Continuous infusion of non-steroidal anti-inflammatory drugs (NSAIDs) serve as an alternative option for perioperative pain management, a review published in the Journal of Pharmacy Practice has found.
A team of pharmacists conducted a literature search in PubMed and MEDLINE from 1964 through February 2016 for prospective and retrospective, adult and pediatric studies that evaluated intravenous (IV) or intramuscular (IM) continuous infusion NSAIDs for surgical pain. The search returned 24 prospective and retrospective studies evaluating continuous infusion NSAIDs in abdominal surgery (n=12), orthopedic surgery (n=7), and pediatric surgery (n=5).

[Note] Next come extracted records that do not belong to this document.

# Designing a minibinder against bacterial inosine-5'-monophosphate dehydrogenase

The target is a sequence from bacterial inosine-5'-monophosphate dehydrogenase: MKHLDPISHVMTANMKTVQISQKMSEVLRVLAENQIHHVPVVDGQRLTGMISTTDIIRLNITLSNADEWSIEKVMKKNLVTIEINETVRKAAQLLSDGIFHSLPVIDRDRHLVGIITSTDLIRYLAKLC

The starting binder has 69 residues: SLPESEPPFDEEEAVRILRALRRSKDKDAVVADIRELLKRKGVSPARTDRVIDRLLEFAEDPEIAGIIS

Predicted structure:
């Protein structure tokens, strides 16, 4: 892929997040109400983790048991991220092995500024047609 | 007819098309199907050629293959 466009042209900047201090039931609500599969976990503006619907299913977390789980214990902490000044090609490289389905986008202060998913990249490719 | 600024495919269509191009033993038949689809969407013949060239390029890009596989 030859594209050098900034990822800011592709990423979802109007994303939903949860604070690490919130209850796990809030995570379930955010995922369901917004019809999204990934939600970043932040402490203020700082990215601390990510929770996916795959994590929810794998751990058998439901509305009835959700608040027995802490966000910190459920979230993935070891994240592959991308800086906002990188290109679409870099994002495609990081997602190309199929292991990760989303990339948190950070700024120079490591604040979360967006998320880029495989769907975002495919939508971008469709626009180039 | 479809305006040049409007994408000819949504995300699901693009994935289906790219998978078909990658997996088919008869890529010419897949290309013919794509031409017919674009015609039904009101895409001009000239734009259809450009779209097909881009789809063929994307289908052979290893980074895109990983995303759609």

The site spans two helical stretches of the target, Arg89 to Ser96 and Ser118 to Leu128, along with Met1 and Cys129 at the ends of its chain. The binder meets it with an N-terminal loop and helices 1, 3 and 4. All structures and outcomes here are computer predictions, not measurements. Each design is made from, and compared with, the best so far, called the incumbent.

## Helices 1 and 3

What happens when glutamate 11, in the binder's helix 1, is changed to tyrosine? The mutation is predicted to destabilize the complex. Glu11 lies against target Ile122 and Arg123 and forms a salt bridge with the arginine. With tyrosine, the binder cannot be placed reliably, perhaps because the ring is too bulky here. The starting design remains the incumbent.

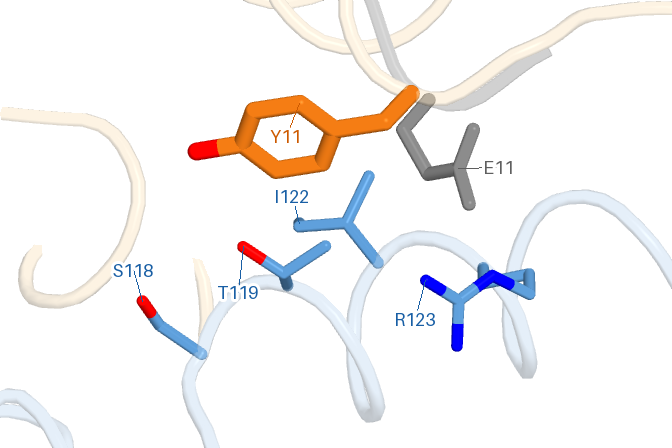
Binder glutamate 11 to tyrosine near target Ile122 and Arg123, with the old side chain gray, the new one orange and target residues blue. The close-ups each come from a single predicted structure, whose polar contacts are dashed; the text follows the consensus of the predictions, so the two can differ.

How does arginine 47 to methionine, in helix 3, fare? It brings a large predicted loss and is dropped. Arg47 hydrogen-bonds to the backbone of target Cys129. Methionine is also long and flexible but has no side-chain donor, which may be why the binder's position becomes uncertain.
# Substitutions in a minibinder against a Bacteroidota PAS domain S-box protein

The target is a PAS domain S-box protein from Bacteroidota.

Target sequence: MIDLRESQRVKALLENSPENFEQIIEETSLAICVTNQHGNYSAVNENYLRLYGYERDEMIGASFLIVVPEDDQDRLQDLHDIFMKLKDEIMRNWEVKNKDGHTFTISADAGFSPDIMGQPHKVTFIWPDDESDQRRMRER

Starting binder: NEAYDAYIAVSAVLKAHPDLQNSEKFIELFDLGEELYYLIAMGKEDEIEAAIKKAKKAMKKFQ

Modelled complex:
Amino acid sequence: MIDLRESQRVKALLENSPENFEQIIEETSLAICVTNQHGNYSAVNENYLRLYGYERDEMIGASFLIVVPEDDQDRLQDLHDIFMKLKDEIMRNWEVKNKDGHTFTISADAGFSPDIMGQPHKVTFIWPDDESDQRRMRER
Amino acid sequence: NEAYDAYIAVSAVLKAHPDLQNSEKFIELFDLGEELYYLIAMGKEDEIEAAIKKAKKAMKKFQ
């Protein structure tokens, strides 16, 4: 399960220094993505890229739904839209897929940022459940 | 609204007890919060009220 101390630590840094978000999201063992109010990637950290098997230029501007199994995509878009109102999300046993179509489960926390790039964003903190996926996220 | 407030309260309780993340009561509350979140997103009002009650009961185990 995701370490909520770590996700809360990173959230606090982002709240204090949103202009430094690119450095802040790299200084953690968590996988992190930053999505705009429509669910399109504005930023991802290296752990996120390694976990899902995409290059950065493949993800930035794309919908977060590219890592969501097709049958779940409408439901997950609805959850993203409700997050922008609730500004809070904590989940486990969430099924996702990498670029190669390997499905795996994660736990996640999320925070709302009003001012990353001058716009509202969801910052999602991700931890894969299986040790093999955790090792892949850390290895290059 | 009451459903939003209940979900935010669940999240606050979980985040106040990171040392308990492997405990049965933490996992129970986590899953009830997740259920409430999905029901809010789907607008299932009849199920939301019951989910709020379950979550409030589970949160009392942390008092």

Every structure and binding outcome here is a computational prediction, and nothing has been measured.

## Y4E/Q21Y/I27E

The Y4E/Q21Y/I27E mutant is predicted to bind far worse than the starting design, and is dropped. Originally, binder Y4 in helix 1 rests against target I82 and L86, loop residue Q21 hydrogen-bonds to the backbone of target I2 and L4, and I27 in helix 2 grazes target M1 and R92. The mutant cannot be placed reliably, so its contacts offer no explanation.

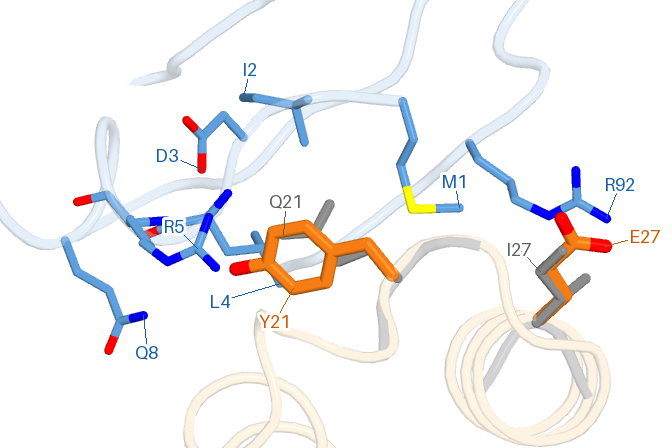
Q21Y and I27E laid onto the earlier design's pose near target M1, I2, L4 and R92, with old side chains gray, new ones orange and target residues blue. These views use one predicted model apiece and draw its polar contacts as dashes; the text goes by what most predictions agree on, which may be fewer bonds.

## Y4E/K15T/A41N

The NSAIDs studied included diclofenac, indomethacin, ketoprofen, and ketorolac. Most studies compared continuous infusion NSAID vs. placebo or an alternate analgesic. Study outcomes included pain control, supplemental opioid use, and related adverse effects. For the surgical patient groups, continuous infusion NSAIDs reduced opioid consumption and provided adequate pain control. Data on long-term adverse effects were not frequently collected but a decrease in nausea and sedation was typically seen with patients in the continuous infusion NSAIDs groups.
Study authors concluded that continuous infusion NSAIDs pose a reasonable treatment modality for perioperative pain management in abdominal, orthopedic, and pediatric surgical patient groups.